Ketika Sesuatu Berbeda



        Diambang jendela fajar aku berdiri menantang udara segar dengan asap rokokku. Sinar itu masih memerah, matahari seolah-olah masih malu-malu menatap tubuhku yg siap menyambutnya tanpa sehelai benangpun. Bunyi tembakau dan kertas yg terbakar perlahan terdengar jelas diantara dimensi sekitar yang tanpa suara.  Asap sisa itu kukeluarkan dari paru-paru, sebagian terhempas keluar kamar, sebagian berputar-putar mencari jalan keluar disekitar kamar bercat kuning dengan ukuran 5x6 yg tidak terlalu layak disebut hotel, lalu memudar untuk sekedar menyisakan bau saja. Dari arah belakang, seseorang memegang pundak telanjangku, aku menoleh, sebenarnya tanpa meolehpun aku tau siapa dia. Tapi aku ingin menoleh untuk sekedar memberi senyum kepada sipemegang itu. Dia menyodorkan kemeja abu-abu miliknya. Ku pakai, sedikit kebesaran, tapi toh itu bukan masalah yang sampai harus datang kepengadilan. Namanya Axel . Yang masih menatapku seperti beberapa menit yg lalu . Seperti saat sebelum aku menyalakan rokok putih ini. Tatapannya begitu datar, namun penuh arti. Ia berjalan mendekat, lalu mencium keningku yg tertutup poni.

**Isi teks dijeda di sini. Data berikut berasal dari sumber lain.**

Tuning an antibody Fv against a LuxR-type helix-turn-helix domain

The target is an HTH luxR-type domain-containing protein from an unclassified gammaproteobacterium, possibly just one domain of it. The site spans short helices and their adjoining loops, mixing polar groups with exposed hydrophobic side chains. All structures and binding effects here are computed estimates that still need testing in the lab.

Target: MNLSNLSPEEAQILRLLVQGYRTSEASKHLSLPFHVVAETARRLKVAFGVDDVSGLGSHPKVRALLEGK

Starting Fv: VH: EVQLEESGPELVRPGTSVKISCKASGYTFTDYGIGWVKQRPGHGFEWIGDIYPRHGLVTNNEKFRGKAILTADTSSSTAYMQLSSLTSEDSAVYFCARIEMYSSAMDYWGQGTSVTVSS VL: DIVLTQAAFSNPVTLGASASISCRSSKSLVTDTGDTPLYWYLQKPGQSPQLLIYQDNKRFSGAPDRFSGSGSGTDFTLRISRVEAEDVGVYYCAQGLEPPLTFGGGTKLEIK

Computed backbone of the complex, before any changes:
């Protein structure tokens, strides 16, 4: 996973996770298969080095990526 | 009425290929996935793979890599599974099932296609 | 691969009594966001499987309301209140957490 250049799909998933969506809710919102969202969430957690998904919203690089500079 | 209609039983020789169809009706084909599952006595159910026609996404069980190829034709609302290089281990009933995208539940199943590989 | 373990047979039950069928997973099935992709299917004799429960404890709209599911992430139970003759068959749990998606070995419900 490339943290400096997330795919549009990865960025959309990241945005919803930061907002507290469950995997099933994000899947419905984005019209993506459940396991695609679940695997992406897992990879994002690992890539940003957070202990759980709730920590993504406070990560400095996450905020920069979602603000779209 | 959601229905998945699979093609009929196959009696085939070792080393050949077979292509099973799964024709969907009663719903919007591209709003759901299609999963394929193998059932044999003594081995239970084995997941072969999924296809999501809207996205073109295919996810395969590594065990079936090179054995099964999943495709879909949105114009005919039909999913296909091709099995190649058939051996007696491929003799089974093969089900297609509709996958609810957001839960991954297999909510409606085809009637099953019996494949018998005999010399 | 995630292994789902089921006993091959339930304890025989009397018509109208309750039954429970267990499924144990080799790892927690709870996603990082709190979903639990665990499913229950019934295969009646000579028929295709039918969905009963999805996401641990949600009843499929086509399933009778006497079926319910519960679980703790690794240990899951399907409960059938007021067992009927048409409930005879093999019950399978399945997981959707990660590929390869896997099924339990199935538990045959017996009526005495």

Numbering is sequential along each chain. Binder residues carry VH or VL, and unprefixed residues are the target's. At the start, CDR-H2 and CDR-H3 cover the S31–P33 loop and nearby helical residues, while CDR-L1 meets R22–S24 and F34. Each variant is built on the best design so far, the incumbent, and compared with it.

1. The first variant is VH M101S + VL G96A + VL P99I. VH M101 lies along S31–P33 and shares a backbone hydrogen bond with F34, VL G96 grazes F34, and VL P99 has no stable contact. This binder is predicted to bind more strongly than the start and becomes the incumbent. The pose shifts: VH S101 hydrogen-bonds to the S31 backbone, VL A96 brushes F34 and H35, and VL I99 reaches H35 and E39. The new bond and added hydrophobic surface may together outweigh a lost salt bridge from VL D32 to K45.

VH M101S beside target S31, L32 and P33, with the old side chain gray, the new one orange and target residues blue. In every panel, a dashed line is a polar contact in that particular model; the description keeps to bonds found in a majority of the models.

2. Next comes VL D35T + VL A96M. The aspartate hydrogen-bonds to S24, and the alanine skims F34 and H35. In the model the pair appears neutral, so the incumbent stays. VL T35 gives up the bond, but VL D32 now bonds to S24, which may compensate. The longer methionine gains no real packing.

“Reese, kamu sudah bercerita sepanjang malam,” Axel meraih rokokku yg terselip diantara jari telunjuk dan tengahku yg tinggal seperempat. Lalu melemparnya kesudut ruangan.

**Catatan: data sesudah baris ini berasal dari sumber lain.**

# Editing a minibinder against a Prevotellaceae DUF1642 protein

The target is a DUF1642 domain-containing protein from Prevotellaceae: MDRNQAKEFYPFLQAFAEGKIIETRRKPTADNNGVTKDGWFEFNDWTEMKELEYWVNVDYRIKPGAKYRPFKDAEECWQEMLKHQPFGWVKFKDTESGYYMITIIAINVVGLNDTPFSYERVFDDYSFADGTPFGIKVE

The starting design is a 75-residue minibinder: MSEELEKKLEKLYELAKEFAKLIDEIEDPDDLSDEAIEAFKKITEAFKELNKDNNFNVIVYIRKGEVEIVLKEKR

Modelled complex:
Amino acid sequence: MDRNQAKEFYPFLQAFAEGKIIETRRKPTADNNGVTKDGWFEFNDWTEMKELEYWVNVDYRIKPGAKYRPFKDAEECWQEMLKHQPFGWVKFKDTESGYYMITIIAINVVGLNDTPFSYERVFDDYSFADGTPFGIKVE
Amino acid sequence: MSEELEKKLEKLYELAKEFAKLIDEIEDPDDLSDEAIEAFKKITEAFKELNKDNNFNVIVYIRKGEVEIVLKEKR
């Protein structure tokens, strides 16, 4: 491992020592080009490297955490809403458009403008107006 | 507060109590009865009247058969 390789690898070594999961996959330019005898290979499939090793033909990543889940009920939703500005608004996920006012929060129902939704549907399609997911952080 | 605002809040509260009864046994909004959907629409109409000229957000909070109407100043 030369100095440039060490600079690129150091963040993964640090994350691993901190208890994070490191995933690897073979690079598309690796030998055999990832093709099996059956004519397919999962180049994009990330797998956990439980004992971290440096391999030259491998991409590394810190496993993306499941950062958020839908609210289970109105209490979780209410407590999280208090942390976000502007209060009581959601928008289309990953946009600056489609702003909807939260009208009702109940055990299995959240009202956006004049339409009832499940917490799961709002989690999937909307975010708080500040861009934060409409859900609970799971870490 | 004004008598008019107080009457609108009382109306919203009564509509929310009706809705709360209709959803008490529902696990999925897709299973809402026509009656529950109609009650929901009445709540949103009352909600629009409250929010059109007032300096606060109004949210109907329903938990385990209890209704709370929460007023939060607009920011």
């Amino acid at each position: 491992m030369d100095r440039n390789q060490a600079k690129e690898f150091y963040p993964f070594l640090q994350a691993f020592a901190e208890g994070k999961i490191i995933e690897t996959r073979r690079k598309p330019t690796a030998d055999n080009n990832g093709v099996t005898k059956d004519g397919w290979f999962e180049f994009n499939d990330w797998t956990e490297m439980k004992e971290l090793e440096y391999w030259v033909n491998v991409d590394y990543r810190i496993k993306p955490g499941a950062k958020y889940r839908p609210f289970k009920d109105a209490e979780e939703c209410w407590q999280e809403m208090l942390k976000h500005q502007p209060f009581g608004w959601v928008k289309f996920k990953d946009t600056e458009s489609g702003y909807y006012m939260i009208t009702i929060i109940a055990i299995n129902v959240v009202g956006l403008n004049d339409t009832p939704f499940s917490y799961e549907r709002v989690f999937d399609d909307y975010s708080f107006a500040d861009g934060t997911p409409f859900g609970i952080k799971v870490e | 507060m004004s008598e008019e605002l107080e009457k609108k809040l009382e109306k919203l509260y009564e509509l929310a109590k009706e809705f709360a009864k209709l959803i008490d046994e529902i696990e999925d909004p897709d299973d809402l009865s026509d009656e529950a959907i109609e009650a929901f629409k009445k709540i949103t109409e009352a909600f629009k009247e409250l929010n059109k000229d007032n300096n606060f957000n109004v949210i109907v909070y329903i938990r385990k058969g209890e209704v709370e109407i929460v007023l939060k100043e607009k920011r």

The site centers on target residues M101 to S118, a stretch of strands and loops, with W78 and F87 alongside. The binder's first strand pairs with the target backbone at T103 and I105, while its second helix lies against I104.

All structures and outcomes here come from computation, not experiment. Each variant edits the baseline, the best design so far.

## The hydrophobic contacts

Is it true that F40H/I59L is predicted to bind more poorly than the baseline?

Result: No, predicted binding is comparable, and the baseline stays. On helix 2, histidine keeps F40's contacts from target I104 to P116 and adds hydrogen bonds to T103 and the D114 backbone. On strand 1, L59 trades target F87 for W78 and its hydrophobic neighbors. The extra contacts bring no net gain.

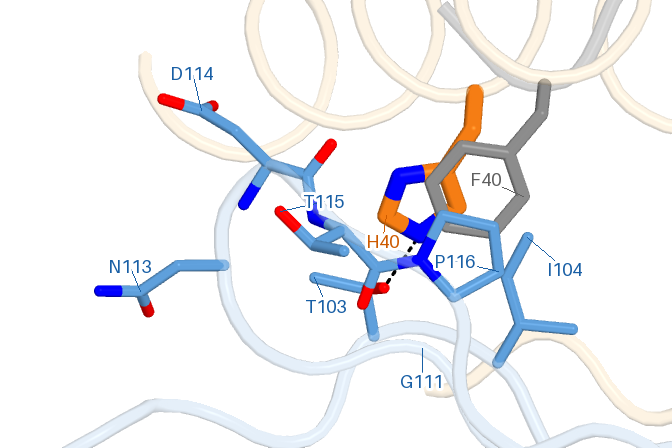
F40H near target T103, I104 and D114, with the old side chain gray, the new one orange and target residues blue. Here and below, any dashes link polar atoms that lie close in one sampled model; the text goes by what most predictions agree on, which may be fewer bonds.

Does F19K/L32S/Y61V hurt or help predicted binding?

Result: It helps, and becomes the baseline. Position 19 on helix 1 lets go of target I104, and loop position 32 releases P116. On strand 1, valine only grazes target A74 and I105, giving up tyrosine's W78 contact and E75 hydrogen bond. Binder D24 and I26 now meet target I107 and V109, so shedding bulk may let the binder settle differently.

Aku masih malas berkomentar. Mungkin saja bukan malas, tapi terlalu takut. Takut nantinya menangis.
         Kemudian Axel menunduk. Wajahnya tertutup rambut depannya yg lurus. Itu adalah pose Axel yang menjadi favoritku. Rambutnya memang begitu indah. Kuraih bagian bawah kaosnya, hendak kubuka, tapi dia segera menyanggah.
“Rees, kita baru saja selesai melakukannya,” katanya sambil tersenyum.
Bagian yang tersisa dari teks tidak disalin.